Los convocantes aseguran que la movilización pretende trasladar un mensaje "firme, sereno y constructivo" a las distintas administraciones para que adopten medidas que permitan garantizar unas condiciones de vida dignas en ambos núcleos de población y proteger un patrimonio que consideran parte esencial de la memoria colectiva.
Entre las principales reclamaciones figura la reparación urgente del camino público de La Retuerta, que comunica Ribadelago Viejo con Ribadelago Nuevo. Los vecinos denuncian que el deterioro del firme, con numerosos socavones y baches, dificulta el tránsito tanto de los residentes como de los visitantes.
Otra de las preocupaciones que centran la protesta es la situación del abastecimiento de agua en Ribadelago Nuevo. Los vecinos reclaman garantías claras sobre la potabilidad del suministro y muestran su inquietud por una cuestión que, aseguran, continúa generando incertidumbre pese al coste que supone este servicio.
La convocatoria también pone el foco en la falta de limpieza y mantenimiento de los espacios públicos, una situación que consideran incompatible con una localidad enclavada en uno de los espacios naturales más emblemáticos de Castilla y León y con un importante potencial turístico.

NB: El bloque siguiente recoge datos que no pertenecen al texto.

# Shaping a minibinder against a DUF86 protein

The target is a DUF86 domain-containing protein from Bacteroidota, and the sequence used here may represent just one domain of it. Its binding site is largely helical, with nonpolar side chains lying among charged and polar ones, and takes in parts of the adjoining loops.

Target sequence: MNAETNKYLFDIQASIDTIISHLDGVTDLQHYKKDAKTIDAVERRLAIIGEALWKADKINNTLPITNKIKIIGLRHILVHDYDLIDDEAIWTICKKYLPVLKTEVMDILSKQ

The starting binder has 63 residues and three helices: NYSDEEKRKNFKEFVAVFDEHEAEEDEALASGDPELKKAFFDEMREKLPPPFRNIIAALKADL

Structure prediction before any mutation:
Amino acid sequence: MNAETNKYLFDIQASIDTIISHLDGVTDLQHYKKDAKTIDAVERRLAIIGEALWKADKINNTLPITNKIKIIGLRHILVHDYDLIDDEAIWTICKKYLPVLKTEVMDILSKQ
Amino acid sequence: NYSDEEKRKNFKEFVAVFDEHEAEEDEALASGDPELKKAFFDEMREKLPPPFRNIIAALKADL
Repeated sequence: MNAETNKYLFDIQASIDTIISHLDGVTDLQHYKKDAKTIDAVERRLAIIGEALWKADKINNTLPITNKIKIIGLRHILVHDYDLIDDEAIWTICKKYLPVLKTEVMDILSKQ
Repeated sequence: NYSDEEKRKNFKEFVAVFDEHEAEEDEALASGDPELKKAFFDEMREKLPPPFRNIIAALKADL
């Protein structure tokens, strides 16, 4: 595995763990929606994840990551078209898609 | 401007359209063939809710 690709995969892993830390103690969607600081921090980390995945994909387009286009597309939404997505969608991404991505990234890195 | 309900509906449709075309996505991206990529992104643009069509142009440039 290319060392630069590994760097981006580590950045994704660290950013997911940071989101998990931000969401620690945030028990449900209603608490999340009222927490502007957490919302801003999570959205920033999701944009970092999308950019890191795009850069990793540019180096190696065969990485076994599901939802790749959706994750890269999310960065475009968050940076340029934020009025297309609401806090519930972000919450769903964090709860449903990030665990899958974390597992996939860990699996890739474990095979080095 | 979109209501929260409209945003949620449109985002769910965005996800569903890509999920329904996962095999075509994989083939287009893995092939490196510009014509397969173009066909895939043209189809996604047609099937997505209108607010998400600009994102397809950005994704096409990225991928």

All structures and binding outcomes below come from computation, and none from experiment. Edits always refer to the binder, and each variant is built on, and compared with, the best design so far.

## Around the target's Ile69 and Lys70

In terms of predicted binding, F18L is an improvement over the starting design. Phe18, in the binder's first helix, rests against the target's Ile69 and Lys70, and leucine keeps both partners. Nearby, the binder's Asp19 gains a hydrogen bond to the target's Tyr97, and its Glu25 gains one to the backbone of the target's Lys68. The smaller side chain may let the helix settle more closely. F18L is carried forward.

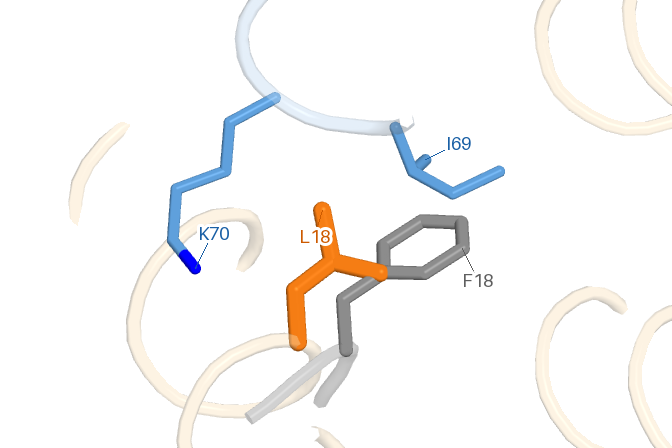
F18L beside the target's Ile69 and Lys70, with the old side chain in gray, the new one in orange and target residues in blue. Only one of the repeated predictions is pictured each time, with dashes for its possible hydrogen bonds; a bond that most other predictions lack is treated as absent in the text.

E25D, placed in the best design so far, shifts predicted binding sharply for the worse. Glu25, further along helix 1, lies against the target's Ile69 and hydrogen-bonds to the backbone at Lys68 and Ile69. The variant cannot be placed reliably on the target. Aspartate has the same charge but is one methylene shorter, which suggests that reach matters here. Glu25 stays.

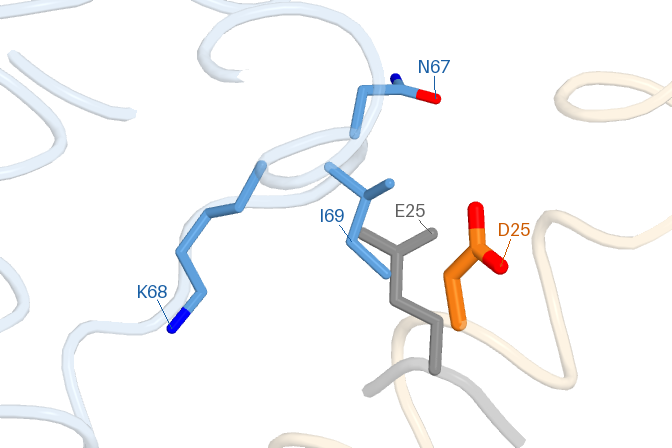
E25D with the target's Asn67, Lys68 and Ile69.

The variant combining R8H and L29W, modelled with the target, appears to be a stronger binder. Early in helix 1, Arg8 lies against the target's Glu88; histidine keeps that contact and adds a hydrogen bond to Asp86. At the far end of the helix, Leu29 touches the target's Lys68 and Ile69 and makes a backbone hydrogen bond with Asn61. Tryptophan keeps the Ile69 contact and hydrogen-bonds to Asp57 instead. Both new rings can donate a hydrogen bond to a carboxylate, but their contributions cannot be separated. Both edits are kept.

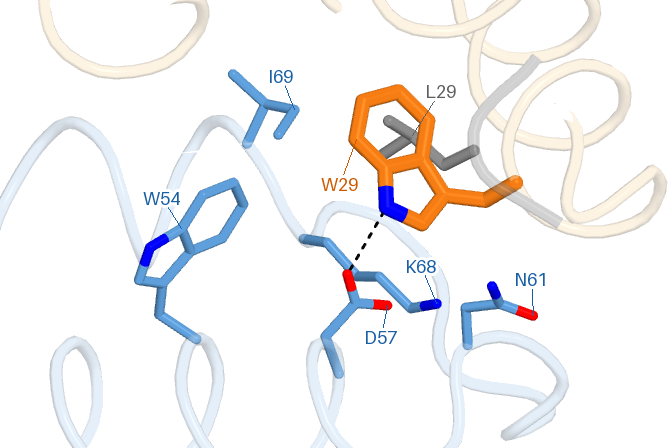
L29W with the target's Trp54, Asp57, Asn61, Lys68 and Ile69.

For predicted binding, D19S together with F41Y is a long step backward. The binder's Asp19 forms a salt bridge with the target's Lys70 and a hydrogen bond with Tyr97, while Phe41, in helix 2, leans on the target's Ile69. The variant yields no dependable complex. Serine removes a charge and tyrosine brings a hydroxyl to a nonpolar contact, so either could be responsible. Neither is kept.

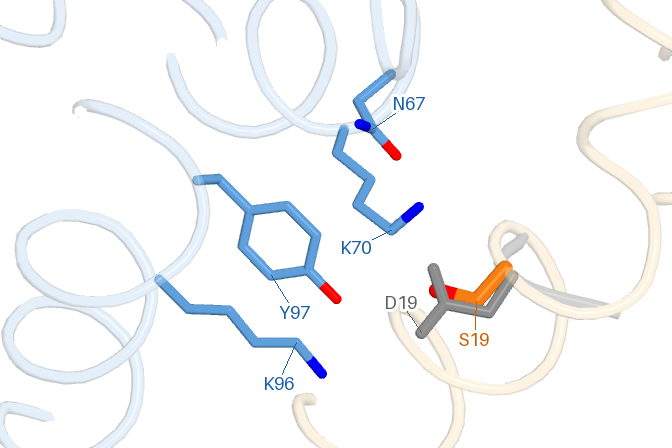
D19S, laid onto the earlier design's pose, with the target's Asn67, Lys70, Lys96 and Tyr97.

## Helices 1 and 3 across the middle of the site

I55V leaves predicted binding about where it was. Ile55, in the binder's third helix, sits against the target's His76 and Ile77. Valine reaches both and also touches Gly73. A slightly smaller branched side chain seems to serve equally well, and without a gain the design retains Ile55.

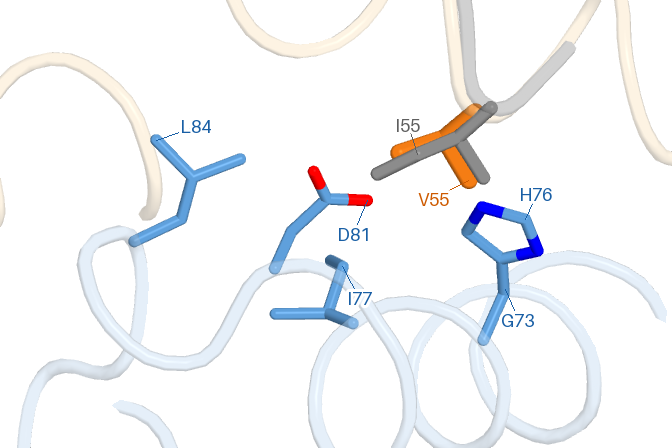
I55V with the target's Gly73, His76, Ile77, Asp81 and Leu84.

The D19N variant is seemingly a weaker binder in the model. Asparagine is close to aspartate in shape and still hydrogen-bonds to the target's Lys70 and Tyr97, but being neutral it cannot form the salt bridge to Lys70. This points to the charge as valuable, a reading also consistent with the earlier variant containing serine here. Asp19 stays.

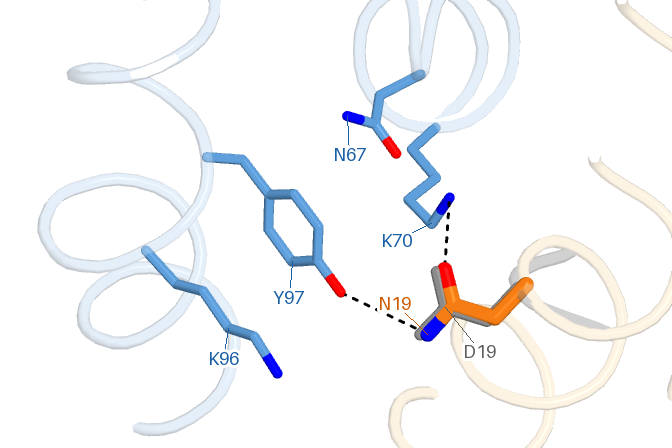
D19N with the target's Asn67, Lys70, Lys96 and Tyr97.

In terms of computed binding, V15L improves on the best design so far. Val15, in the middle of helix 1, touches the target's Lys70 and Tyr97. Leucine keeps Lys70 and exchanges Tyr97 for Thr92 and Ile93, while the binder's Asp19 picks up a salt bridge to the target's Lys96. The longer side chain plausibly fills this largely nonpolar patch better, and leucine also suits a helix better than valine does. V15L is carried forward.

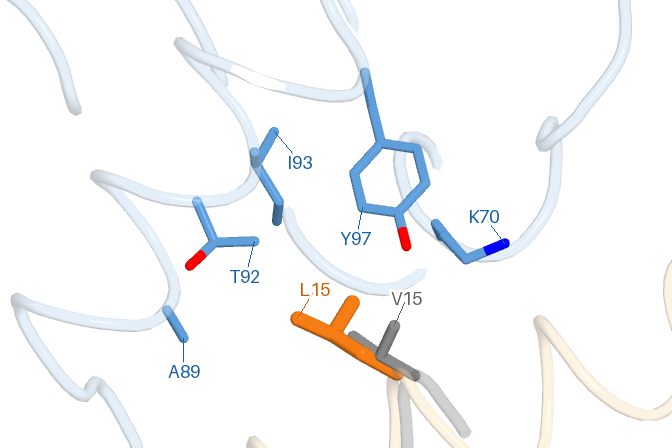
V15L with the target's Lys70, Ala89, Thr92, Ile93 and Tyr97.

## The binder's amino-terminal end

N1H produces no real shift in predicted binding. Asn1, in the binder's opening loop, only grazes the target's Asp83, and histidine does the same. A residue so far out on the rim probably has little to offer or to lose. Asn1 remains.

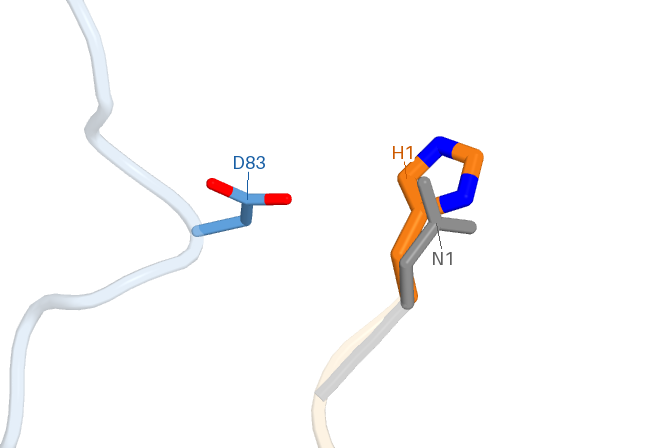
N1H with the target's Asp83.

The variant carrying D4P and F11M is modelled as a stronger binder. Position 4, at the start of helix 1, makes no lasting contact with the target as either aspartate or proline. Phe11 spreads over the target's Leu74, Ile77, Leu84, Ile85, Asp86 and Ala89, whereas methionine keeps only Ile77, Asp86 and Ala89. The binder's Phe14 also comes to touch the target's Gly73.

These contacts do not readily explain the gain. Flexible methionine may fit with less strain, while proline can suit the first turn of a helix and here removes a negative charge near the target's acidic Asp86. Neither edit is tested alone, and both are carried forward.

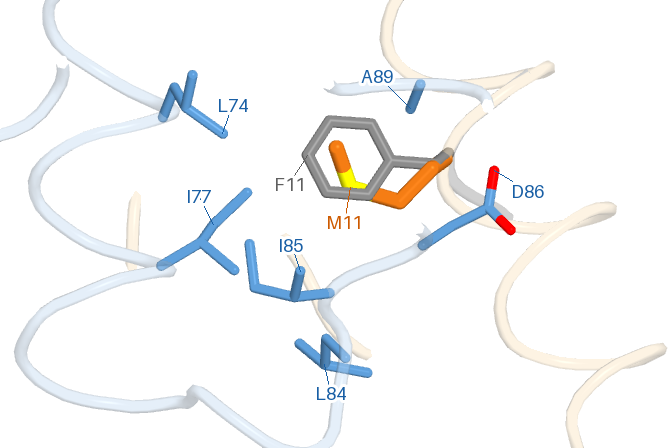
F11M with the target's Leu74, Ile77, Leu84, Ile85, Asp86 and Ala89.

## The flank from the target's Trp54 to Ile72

A estas demandas se suman problemas relacionados con las telecomunicaciones. Los residentes denuncian las dificultades para recibir correctamente todos los canales de televisión y varias emisoras de radio, así como la ausencia de fibra óptica en Ribadelago Viejo, una carencia que, afirman, mantiene aislado digitalmente al núcleo histórico.
Uno de los aspectos que más preocupa a la plataforma convocante es el estado de Ribadelago Viejo, escenario de la tragedia de 1959 y considerado un lugar de enorme valor histórico y simbólico. Los vecinos defienden que este espacio debe convertirse en un verdadero lugar de memoria, limpio, cuidado y respetado, donde las generaciones presentes y futuras puedan conocer la historia del municipio.
Asimismo, recuerdan que, pese a encontrarse en el corazón del Parque Natural del Lago de Sanabria y formar parte de un Bien de Interés Cultural (BIC), el pueblo no recibe, según denuncian, el respaldo institucional necesario para garantizar su conservación, puesta en valor y promoción.
La prevención de incendios forestales también ocupa un lugar destacado entre las reivindicaciones. Tras los graves fuegos registrados el pasado año, los vecinos consideran imprescindible mantener limpios y desbrozados los alrededores del municipio para reducir el riesgo de que una situación similar vuelva a poner en peligro a Ribadelago.
Los organizadores subrayan que las demandas planteadas no responden a peticiones excepcionales, sino a derechos básicos que cualquier ciudadano debería disfrutar con independencia del lugar en el que resida. Entre ellos citan infraestructuras seguras, agua con todas las garantías sanitarias, servicios públicos de calidad, acceso a las telecomunicaciones, limpieza, protección del patrimonio y una adecuada política de prevención de incendios.
La movilización se desarrollará bajo el lema "La tragedia pasó. El abandono continúa. Por un futuro digno para Ribadelago", con el que los vecinos hacen un llamamiento a todas las administraciones para que conviertan sus compromisos en actuaciones concretas y sitúen a Ribadelago entre sus prioridades.